庞晋听到了韩凌的自语,询问道:“韩队认识这个人?”
“不算认识吧。”韩凌简单解释了一下在火车上的情况,包括所见到的纹身男,以及两人之间的异常。
刑侦大队对本县比较了解,也许这些信息能对他们有所帮助。
“你是说脸上有纹身?”晋确定了一下。
韩凌点头:“对,别人叫他瑞哥。”
庞晋若有所思:“瑞哥,那就是孟元瑞了,这个人可不是简单的刺青店老板,业务广泛,治安大队那边经常和他打交道。”
韩凌:“涉黑吗?”
庞晋:“据我们判断可能存在事实,但抓不到具体的刑事犯罪证据。”
很简单的一句话。
其实可以多说点。
韩凌看了他一眼,没有多问,也能理解,作为峂云县刑侦大队的队长,面对市局的人,能少说还是少说为好,避免敏感话题,以免引起不必要的麻烦。

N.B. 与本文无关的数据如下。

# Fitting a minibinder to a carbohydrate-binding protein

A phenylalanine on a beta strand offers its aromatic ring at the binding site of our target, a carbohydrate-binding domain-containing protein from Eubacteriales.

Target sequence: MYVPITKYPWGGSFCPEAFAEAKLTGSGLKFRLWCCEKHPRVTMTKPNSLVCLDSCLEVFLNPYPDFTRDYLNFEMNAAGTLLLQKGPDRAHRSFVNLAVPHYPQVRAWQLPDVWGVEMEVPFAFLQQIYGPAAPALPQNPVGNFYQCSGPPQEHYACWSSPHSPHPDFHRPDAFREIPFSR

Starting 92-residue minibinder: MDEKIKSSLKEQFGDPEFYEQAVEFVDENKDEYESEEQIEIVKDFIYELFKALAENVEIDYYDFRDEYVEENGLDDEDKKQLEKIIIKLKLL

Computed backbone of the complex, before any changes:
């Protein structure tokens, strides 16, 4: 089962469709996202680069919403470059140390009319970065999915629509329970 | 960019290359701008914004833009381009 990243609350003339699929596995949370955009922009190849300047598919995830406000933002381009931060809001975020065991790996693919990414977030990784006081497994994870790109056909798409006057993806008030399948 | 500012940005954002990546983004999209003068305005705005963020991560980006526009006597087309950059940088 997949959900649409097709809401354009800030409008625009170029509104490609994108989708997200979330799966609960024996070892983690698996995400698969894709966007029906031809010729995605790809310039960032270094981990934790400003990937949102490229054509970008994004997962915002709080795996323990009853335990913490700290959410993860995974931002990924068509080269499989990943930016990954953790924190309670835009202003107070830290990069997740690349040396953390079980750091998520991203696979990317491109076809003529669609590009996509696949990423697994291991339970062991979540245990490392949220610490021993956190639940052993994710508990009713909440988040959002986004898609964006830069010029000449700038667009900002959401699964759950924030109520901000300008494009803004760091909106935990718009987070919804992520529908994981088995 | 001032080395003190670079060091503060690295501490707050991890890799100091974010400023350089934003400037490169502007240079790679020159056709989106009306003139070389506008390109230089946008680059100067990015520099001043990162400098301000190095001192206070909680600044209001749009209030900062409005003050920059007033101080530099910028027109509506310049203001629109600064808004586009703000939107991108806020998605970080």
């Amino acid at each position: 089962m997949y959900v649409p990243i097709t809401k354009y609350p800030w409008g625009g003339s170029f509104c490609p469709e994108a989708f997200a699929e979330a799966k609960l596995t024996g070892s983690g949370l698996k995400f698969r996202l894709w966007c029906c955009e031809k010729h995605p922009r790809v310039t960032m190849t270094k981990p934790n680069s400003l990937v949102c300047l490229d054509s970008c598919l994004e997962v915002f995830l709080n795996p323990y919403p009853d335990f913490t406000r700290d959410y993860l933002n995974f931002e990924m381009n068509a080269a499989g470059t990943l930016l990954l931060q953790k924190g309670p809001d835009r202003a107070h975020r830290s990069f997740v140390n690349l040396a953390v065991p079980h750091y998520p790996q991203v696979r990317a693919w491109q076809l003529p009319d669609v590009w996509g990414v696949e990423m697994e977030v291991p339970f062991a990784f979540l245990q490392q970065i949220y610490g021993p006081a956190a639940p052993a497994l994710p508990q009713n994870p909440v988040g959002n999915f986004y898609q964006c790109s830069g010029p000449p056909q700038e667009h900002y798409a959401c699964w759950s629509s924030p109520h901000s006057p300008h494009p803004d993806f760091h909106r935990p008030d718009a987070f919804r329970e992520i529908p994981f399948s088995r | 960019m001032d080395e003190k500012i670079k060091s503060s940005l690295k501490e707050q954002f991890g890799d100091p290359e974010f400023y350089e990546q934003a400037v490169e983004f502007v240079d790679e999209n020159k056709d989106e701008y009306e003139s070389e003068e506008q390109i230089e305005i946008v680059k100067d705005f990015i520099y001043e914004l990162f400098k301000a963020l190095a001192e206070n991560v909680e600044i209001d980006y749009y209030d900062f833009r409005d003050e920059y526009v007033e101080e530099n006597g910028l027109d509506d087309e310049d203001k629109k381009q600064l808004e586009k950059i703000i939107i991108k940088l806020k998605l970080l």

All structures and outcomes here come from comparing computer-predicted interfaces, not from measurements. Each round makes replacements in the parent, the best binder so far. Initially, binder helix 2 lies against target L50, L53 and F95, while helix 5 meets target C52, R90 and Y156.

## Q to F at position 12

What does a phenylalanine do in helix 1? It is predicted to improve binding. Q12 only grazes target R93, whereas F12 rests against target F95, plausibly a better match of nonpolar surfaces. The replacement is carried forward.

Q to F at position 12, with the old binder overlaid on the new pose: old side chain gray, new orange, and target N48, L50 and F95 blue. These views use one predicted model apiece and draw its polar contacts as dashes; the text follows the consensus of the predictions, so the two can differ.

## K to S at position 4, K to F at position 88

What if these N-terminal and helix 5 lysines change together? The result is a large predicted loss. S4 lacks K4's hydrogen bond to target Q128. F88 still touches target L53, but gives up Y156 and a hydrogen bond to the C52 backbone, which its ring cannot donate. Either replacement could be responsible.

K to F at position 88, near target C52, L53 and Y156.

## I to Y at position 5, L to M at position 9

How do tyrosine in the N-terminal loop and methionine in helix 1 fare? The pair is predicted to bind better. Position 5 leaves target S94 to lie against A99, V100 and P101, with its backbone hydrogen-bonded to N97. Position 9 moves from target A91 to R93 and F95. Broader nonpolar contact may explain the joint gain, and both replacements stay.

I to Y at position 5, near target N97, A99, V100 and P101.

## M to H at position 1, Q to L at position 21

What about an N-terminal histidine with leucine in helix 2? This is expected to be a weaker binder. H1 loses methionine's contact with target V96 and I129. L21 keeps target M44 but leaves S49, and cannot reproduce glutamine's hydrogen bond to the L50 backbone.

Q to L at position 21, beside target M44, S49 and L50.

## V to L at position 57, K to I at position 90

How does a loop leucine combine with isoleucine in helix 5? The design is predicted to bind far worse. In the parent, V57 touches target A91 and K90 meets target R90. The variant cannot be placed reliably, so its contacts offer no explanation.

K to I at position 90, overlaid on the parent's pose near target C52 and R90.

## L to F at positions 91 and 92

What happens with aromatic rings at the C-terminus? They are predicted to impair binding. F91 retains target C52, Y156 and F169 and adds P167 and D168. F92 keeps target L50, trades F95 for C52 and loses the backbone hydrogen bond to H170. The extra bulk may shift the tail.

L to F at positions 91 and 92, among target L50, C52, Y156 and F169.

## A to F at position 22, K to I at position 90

比如像治安差,存在恶势力之类的话题,庞晋不可能直接讲出来,哪怕他是一名合格的警察。
只聊命案就行了,做好本职工作。
“孟元瑞这个人查了吗?既然他和廖琼认识,同样具备嫌疑。”韩凌说道。
廖琼就是屏幕上这位,和韩凌在火车上有过同车厢情谊,一面之缘。
晋:“正准备查。”
韩凌嗯了一声,暂时略过这个话题,开始了解本案的详细情况。
第一名死者叫高帆,男性,三十九岁,在峂云经营搅拌站和砂石厂,是廖琼的主要竞争对手,多年来,双方甚至还发生过规模械斗。
好在没有出大事,参与人员最多轻伤。
高帆喜欢钓鱼尤其是野钓,乐忠于在周边各水库寻找无人问津的钓点,这给凶手提供了很好的行凶机会,将其按在水里淹死了。
已经排除了意外溺水,现场他杀痕迹非常明显。
庞晋开口:“峂云县的商混搅拌站市场容量有限,僧多粥少,为了抢订单,低价倾销和亏本竞标的情况经常发生。
能活到现在的,都是已经站稳脚跟的。
砂石厂也是一样,利润高竞争大,现在高帆死了,廖琼可以很轻松的用点手段拿走他的大部分市场份额,几乎能做到半垄断。”
韩凌:“继续。”
大屏幕变化,来到第二名死者。
第二名死者叫程海,男性,四十一岁,在峂云县干娱乐场,经营多家网吧、台球厅和夜总会,和县里大部分生意场老板都认识。
高帆,是程海关系最好的朋友。
近两年在高峰和程海的联手打压下,廖琼其实过得很艰难,好在他也不是简单角色,朋友同样不少,否则早就被两人吃干抹净,赶出市场甚至赶出峂云了。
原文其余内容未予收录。